| EXERCISE OBJECTIVE |
Reproduce the records. Keep every word exact and include no images.

| ENTRIES SHOWN |

○ ○ ○ ○ ○

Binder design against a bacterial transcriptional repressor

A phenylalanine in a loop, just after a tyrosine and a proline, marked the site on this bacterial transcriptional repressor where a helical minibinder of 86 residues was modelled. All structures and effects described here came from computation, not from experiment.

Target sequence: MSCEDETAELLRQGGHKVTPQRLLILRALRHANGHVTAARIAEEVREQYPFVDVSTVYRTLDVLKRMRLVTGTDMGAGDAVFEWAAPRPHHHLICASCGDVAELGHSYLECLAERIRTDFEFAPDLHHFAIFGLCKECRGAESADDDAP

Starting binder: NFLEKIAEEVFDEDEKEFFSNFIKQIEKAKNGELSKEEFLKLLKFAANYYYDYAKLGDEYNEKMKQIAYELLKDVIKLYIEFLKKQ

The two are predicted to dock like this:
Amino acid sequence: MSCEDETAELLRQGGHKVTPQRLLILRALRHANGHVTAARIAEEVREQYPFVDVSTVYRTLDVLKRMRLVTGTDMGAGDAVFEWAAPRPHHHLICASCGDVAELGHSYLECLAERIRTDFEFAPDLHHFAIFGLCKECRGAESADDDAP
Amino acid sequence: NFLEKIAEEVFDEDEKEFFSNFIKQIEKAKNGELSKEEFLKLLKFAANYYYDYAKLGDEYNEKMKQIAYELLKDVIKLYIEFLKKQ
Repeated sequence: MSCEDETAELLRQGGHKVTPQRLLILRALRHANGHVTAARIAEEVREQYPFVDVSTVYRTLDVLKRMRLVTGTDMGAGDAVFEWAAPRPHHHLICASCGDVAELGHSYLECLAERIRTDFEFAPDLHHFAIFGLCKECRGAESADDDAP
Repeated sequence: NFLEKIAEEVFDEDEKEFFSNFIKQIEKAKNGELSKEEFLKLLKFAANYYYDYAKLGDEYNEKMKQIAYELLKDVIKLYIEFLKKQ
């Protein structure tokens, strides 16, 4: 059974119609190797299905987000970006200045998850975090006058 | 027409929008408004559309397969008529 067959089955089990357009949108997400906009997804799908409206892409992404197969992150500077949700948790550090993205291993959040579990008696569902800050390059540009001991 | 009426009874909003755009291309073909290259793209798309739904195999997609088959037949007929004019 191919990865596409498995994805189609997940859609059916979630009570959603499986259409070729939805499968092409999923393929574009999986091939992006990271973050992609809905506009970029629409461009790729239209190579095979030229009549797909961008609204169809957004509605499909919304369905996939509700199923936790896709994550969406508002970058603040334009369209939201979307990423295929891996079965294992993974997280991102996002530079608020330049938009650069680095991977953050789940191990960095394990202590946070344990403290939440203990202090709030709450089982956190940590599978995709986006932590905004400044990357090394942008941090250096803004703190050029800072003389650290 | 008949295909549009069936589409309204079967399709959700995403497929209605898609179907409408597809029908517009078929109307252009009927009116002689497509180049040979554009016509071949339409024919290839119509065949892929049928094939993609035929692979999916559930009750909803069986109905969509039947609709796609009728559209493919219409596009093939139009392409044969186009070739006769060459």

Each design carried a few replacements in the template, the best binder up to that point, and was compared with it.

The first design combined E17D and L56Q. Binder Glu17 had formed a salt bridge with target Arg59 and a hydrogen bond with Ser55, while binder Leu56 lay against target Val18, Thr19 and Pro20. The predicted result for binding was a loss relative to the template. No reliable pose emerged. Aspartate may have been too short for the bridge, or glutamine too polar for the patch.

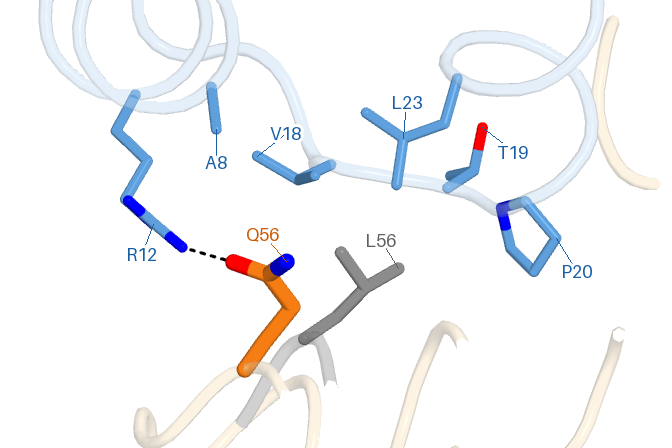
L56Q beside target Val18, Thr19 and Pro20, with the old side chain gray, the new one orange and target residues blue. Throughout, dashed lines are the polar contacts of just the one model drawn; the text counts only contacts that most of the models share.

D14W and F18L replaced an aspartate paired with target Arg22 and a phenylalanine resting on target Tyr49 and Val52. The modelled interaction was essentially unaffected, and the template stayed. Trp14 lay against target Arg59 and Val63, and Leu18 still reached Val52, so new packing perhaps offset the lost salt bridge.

○ ○ ○ ○ ○

| OUTPUT OF THE TASK |
Binder design against a bacterial transcriptional repressor

A phenylalanine in a loop, just after a tyrosine and a proline, marked the site on this bacterial transcriptional repressor where a helical minibinder of 86 residues was modelled. All structures and effects described here came from computation, not from experiment.

Target sequence: MSCEDETAELLRQGGHKVTPQRLLILRALRHANGHVTAARIAEEVREQYPFVDVSTVYRTLDVLKRMRLVTGTDMGAGDAVFEWAAPRPHHHLICASCGDVAELGHSYLECLAERIRTDFEFAPDLHHFAIFGLCKECRGAESADDDAP

Starting binder: NFLEKIAEEVFDEDEKEFFSNFIKQIEKAKNGELSKEEFLKLLKFAANYYYDYAKLGDEYNEKMKQIAYELLKDVIKLYIEFLKKQ

The two are predicted to dock like this:
Amino acid sequence: MSCEDETAELLRQGGHKVTPQRLLILRALRHANGHVTAARIAEEVREQYPFVDVSTVYRTLDVLKRMRLVTGTDMGAGDAVFEWAAPRPHHHLICASCGDVAELGHSYLECLAERIRTDFEFAPDLHHFAIFGLCKECRGAESADDDAP
Amino acid sequence: NFLEKIAEEVFDEDEKEFFSNFIKQIEKAKNGELSKEEFLKLLKFAANYYYDYAKLGDEYNEKMKQIAYELLKDVIKLYIEFLKKQ
Repeated sequence: MSCEDETAELLRQGGHKVTPQRLLILRALRHANGHVTAARIAEEVREQYPFVDVSTVYRTLDVLKRMRLVTGTDMGAGDAVFEWAAPRPHHHLICASCGDVAELGHSYLECLAERIRTDFEFAPDLHHFAIFGLCKECRGAESADDDAP
Repeated sequence: NFLEKIAEEVFDEDEKEFFSNFIKQIEKAKNGELSKEEFLKLLKFAANYYYDYAKLGDEYNEKMKQIAYELLKDVIKLYIEFLKKQ
């Protein structure tokens, strides 16, 4: 059974119609190797299905987000970006200045998850975090006058 | 027409929008408004559309397969008529 067959089955089990357009949108997400906009997804799908409206892409992404197969992150500077949700948790550090993205291993959040579990008696569902800050390059540009001991 | 009426009874909003755009291309073909290259793209798309739904195999997609088959037949007929004019 191919990865596409498995994805189609997940859609059916979630009570959603499986259409070729939805499968092409999923393929574009999986091939992006990271973050992609809905506009970029629409461009790729239209190579095979030229009549797909961008609204169809957004509605499909919304369905996939509700199923936790896709994550969406508002970058603040334009369209939201979307990423295929891996079965294992993974997280991102996002530079608020330049938009650069680095991977953050789940191990960095394990202590946070344990403290939440203990202090709030709450089982956190940590599978995709986006932590905004400044990357090394942008941090250096803004703190050029800072003389650290 | 008949295909549009069936589409309204079967399709959700995403497929209605898609179907409408597809029908517009078929109307252009009927009116002689497509180049040979554009016509071949339409024919290839119509065949892929049928094939993609035929692979999916559930009750909803069986109905969509039947609709796609009728559209493919219409596009093939139009392409044969186009070739006769060459």

Each design carried a few replacements in the template, the best binder up to that point, and was compared with it.

The first design combined E17D and L56Q. Binder Glu17 had formed a salt bridge with target Arg59 and a hydrogen bond with Ser55, while binder Leu56 lay against target Val18, Thr19 and Pro20. The predicted result for binding was a loss relative to the template. No reliable pose emerged. Aspartate may have been too short for the bridge, or glutamine too polar for the patch.

L56Q beside target Val18, Thr19 and Pro20, with the old side chain gray, the new one orange and target residues blue. Throughout, dashed lines are the polar contacts of just the one model drawn; the text counts only contacts that most of the models share.

D14W and F18L replaced an aspartate paired with target Arg22 and a phenylalanine resting on target Tyr49 and Val52. The modelled interaction was essentially unaffected, and the template stayed. Trp14 lay against target Arg59 and Val63, and Leu18 still reached Val52, so new packing perhaps offset the lost salt bridge.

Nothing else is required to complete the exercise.